▶ **About this task**
Exclude the pictures, then repeat the remaining data exactly.

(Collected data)
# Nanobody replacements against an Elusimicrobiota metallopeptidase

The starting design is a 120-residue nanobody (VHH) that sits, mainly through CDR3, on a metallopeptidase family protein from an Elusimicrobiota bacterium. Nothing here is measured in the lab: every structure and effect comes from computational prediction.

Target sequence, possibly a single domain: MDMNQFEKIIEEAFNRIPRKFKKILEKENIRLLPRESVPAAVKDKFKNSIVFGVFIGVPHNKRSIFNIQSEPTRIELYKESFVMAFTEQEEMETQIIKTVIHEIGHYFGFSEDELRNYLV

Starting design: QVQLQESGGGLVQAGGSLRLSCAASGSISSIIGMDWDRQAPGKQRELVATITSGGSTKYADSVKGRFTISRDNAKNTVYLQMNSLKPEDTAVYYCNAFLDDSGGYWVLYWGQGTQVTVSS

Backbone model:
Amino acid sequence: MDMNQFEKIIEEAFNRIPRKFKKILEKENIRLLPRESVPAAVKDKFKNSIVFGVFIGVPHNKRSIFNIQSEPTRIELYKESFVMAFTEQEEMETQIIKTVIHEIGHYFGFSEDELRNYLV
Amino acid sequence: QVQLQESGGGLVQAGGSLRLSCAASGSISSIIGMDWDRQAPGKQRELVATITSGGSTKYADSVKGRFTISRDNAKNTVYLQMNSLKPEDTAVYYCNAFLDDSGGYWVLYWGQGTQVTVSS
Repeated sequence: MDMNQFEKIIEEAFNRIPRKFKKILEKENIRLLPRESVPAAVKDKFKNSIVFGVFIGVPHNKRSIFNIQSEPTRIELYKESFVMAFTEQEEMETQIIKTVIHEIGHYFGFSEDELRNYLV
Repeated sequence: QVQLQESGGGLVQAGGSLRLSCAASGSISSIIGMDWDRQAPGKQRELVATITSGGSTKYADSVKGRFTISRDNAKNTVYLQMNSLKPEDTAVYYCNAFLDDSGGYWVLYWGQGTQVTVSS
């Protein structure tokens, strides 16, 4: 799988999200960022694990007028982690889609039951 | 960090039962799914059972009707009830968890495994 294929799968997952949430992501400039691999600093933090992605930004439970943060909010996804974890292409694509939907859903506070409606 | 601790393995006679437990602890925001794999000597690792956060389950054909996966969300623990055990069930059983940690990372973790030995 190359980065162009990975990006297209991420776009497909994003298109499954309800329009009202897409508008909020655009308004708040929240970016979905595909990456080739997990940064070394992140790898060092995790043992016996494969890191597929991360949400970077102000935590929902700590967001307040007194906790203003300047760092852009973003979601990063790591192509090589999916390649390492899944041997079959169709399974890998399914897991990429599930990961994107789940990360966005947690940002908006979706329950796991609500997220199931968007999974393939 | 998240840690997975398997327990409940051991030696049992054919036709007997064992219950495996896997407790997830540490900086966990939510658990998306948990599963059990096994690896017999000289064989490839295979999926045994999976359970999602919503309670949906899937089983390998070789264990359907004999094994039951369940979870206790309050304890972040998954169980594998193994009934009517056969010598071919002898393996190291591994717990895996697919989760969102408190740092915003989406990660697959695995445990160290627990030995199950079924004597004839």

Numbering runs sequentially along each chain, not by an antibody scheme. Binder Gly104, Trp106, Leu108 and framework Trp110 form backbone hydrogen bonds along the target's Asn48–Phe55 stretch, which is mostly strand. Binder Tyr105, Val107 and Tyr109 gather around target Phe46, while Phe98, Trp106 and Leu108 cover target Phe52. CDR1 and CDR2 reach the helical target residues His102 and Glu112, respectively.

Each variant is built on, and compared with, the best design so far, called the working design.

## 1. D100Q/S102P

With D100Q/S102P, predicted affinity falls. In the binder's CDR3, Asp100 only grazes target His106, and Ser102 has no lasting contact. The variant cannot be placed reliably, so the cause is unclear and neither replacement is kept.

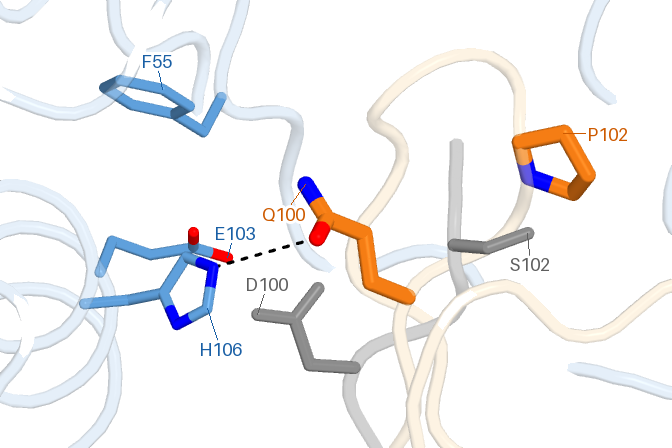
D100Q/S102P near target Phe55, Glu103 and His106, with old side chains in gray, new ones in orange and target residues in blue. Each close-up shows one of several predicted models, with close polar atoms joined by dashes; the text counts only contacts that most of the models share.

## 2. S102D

▶ **The completed task**
# Nanobody replacements against an Elusimicrobiota metallopeptidase

The starting design is a 120-residue nanobody (VHH) that sits, mainly through CDR3, on a metallopeptidase family protein from an Elusimicrobiota bacterium. Nothing here is measured in the lab: every structure and effect comes from computational prediction.

Target sequence, possibly a single domain: MDMNQFEKIIEEAFNRIPRKFKKILEKENIRLLPRESVPAAVKDKFKNSIVFGVFIGVPHNKRSIFNIQSEPTRIELYKESFVMAFTEQEEMETQIIKTVIHEIGHYFGFSEDELRNYLV

Starting design: QVQLQESGGGLVQAGGSLRLSCAASGSISSIIGMDWDRQAPGKQRELVATITSGGSTKYADSVKGRFTISRDNAKNTVYLQMNSLKPEDTAVYYCNAFLDDSGGYWVLYWGQGTQVTVSS

Backbone model:
Amino acid sequence: MDMNQFEKIIEEAFNRIPRKFKKILEKENIRLLPRESVPAAVKDKFKNSIVFGVFIGVPHNKRSIFNIQSEPTRIELYKESFVMAFTEQEEMETQIIKTVIHEIGHYFGFSEDELRNYLV
Amino acid sequence: QVQLQESGGGLVQAGGSLRLSCAASGSISSIIGMDWDRQAPGKQRELVATITSGGSTKYADSVKGRFTISRDNAKNTVYLQMNSLKPEDTAVYYCNAFLDDSGGYWVLYWGQGTQVTVSS
Repeated sequence: MDMNQFEKIIEEAFNRIPRKFKKILEKENIRLLPRESVPAAVKDKFKNSIVFGVFIGVPHNKRSIFNIQSEPTRIELYKESFVMAFTEQEEMETQIIKTVIHEIGHYFGFSEDELRNYLV
Repeated sequence: QVQLQESGGGLVQAGGSLRLSCAASGSISSIIGMDWDRQAPGKQRELVATITSGGSTKYADSVKGRFTISRDNAKNTVYLQMNSLKPEDTAVYYCNAFLDDSGGYWVLYWGQGTQVTVSS
């Protein structure tokens, strides 16, 4: 799988999200960022694990007028982690889609039951 | 960090039962799914059972009707009830968890495994 294929799968997952949430992501400039691999600093933090992605930004439970943060909010996804974890292409694509939907859903506070409606 | 601790393995006679437990602890925001794999000597690792956060389950054909996966969300623990055990069930059983940690990372973790030995 190359980065162009990975990006297209991420776009497909994003298109499954309800329009009202897409508008909020655009308004708040929240970016979905595909990456080739997990940064070394992140790898060092995790043992016996494969890191597929991360949400970077102000935590929902700590967001307040007194906790203003300047760092852009973003979601990063790591192509090589999916390649390492899944041997079959169709399974890998399914897991990429599930990961994107789940990360966005947690940002908006979706329950796991609500997220199931968007999974393939 | 998240840690997975398997327990409940051991030696049992054919036709007997064992219950495996896997407790997830540490900086966990939510658990998306948990599963059990096994690896017999000289064989490839295979999926045994999976359970999602919503309670949906899937089983390998070789264990359907004999094994039951369940979870206790309050304890972040998954169980594998193994009934009517056969010598071919002898393996190291591994717990895996697919989760969102408190740092915003989406990660697959695995445990160290627990030995199950079924004597004839």

Numbering runs sequentially along each chain, not by an antibody scheme. Binder Gly104, Trp106, Leu108 and framework Trp110 form backbone hydrogen bonds along the target's Asn48–Phe55 stretch, which is mostly strand. Binder Tyr105, Val107 and Tyr109 gather around target Phe46, while Phe98, Trp106 and Leu108 cover target Phe52. CDR1 and CDR2 reach the helical target residues His102 and Glu112, respectively.

Each variant is built on, and compared with, the best design so far, called the working design.

## 1. D100Q/S102P

With D100Q/S102P, predicted affinity falls. In the binder's CDR3, Asp100 only grazes target His106, and Ser102 has no lasting contact. The variant cannot be placed reliably, so the cause is unclear and neither replacement is kept.

D100Q/S102P near target Phe55, Glu103 and His106, with old side chains in gray, new ones in orange and target residues in blue. Each close-up shows one of several predicted models, with close polar atoms joined by dashes; the text counts only contacts that most of the models share.

## 2. S102D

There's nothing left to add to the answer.